*Stored items from a collection:*
────────────────────

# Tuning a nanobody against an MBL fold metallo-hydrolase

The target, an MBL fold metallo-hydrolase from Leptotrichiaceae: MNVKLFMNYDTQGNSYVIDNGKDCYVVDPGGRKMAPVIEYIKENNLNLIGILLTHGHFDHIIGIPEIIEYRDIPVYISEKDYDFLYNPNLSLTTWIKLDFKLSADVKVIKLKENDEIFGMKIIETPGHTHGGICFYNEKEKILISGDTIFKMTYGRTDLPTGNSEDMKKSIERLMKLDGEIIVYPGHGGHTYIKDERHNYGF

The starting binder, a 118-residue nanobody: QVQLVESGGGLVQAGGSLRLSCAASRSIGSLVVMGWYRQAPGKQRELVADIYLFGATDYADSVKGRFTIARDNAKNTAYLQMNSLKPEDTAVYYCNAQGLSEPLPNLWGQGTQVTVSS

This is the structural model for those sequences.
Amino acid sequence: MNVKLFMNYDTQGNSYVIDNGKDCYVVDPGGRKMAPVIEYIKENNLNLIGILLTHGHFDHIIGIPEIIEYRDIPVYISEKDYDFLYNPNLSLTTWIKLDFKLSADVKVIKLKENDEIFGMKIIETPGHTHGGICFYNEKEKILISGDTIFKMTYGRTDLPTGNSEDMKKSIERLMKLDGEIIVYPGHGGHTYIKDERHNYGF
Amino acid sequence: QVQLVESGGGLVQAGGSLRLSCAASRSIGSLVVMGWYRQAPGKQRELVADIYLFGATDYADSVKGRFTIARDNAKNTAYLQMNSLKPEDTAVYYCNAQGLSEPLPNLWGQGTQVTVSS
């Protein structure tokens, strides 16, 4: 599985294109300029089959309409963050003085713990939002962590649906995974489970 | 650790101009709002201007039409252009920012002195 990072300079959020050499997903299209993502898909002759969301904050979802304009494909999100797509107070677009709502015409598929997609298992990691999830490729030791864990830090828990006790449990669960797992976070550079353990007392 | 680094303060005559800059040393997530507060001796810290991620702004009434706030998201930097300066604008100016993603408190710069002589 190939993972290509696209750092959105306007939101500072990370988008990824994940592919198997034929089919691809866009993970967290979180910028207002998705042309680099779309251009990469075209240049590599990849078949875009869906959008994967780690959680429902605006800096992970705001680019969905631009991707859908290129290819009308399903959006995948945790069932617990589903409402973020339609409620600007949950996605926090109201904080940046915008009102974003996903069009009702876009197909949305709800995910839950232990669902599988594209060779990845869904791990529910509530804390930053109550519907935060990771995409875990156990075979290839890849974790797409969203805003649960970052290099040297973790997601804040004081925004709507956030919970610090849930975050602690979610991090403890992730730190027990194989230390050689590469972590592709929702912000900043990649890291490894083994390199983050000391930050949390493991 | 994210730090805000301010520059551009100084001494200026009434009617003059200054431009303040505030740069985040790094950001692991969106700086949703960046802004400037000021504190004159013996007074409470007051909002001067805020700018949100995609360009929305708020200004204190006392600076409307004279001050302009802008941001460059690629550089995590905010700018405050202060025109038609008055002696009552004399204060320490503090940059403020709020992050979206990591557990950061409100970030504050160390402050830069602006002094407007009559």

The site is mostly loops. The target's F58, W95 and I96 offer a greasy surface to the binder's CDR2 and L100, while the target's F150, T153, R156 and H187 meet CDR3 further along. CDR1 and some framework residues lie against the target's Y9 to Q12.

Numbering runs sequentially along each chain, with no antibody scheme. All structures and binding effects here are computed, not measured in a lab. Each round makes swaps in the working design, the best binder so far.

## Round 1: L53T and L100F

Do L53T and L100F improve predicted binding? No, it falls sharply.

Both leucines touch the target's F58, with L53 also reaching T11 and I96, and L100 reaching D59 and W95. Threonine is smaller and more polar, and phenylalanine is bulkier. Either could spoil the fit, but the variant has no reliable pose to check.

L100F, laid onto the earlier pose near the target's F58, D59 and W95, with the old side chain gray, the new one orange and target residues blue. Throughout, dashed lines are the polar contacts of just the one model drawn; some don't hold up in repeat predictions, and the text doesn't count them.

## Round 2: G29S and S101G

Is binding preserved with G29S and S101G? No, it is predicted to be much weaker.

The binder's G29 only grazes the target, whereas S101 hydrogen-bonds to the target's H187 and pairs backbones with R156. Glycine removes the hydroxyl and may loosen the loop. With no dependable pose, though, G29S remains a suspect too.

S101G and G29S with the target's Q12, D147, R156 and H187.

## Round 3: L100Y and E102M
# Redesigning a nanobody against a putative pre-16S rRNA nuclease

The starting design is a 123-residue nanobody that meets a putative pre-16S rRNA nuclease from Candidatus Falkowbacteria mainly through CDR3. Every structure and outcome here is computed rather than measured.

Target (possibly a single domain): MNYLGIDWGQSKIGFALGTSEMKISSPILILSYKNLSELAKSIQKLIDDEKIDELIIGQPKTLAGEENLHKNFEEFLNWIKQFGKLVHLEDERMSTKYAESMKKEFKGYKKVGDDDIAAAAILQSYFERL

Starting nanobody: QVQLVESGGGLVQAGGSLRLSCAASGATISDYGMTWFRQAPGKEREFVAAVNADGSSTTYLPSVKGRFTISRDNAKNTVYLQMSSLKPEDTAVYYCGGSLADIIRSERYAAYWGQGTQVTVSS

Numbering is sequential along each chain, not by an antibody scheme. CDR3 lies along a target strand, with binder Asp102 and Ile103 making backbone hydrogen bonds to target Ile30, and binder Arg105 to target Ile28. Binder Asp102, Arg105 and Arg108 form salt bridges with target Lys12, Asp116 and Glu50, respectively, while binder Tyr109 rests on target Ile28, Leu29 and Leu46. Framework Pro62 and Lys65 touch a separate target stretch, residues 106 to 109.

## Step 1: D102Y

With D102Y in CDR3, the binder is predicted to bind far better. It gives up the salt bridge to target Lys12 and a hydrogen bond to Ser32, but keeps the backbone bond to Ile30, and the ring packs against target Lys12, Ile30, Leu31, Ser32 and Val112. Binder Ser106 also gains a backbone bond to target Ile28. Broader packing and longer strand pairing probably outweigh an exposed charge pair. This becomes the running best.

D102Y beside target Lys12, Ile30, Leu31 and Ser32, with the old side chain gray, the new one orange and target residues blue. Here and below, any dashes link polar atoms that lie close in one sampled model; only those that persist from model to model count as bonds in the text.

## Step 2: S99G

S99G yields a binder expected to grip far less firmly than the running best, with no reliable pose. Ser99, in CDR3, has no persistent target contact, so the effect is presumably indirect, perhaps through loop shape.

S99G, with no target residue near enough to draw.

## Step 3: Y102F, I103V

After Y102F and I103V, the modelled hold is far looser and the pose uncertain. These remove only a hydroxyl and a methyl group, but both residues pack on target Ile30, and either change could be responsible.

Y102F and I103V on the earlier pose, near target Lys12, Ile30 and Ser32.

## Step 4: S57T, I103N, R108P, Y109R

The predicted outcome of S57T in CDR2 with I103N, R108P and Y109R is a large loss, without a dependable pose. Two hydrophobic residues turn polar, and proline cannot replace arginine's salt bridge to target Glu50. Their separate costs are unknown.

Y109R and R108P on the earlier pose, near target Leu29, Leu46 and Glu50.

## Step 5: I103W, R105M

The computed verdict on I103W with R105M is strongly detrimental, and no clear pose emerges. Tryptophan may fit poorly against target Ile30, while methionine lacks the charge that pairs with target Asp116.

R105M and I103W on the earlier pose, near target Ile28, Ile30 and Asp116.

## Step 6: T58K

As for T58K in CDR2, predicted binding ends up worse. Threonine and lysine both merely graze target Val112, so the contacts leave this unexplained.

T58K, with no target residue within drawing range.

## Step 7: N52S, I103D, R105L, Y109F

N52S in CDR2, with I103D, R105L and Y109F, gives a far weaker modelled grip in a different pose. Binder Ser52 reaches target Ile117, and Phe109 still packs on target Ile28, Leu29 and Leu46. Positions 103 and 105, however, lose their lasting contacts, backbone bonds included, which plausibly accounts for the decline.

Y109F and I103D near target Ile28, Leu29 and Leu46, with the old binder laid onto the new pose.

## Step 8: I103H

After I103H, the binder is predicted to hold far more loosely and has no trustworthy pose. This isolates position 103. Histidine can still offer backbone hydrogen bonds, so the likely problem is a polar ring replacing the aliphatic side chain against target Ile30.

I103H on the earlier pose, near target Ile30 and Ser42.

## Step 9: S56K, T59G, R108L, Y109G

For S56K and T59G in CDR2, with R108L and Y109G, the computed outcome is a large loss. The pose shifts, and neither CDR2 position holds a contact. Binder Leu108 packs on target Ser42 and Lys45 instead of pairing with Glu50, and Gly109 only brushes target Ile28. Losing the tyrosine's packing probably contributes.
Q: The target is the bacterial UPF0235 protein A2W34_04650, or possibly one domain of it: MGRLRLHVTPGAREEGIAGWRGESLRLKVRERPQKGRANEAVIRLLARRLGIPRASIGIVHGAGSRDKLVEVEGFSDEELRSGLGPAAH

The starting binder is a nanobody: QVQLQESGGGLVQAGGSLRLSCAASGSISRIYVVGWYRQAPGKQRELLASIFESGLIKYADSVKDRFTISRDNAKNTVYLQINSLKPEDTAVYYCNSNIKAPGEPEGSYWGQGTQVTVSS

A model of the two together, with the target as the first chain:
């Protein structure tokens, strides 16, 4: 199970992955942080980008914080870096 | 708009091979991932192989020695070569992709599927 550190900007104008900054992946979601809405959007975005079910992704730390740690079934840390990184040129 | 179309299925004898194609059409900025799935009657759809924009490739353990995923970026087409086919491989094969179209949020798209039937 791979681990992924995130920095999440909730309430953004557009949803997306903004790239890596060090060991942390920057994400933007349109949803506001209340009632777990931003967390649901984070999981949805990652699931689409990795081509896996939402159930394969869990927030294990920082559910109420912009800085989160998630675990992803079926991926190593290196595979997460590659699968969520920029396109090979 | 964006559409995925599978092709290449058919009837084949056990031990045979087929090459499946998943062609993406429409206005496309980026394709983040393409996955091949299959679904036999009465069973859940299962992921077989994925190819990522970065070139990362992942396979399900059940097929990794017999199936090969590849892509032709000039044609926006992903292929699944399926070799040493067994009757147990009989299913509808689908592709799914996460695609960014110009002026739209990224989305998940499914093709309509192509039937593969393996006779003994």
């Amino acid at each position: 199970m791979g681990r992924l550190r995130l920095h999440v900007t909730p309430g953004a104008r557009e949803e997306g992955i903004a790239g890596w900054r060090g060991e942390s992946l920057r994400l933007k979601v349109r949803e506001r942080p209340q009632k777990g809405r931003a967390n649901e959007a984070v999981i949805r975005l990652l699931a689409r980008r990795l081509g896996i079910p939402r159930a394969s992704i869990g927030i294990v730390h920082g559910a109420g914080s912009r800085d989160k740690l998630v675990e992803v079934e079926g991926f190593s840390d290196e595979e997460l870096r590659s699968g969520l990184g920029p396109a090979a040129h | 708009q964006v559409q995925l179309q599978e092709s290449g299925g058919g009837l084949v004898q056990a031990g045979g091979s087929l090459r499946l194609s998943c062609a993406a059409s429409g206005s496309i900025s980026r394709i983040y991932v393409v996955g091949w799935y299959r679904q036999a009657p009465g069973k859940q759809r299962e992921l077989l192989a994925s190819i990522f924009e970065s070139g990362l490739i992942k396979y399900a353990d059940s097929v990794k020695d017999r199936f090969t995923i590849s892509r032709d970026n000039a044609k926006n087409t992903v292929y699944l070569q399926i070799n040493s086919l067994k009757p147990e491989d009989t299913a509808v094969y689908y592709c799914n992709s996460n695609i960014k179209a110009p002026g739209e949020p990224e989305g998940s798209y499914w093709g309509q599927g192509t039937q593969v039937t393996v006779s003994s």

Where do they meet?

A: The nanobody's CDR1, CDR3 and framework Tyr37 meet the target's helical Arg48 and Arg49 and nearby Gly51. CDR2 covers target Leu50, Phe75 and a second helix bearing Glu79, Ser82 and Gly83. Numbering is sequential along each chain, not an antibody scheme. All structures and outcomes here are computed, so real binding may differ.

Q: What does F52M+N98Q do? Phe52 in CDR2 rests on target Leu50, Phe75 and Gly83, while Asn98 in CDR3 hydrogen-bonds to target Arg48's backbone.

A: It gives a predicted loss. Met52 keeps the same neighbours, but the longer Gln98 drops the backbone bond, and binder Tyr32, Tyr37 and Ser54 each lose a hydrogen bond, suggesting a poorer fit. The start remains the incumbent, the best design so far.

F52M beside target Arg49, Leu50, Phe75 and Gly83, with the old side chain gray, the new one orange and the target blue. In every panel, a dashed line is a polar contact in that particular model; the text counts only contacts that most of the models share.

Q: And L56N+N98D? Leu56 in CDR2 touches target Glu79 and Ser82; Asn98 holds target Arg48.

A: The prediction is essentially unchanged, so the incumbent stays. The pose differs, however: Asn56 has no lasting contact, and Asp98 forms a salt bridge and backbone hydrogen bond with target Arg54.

────────────────────

From the entries above, print the lines beginning at the one with "N52S in CDR2, with" and stopping after the one with "## Step 8: I103H", exactly as written and with nothing else.

*Exercise solution:*
N52S in CDR2, with I103D, R105L and Y109F, gives a far weaker modelled grip in a different pose. Binder Ser52 reaches target Ile117, and Phe109 still packs on target Ile28, Leu29 and Leu46. Positions 103 and 105, however, lose their lasting contacts, backbone bonds included, which plausibly accounts for the decline.

Y109F and I103D near target Ile28, Leu29 and Leu46, with the old binder laid onto the new pose.

## Step 8: I103H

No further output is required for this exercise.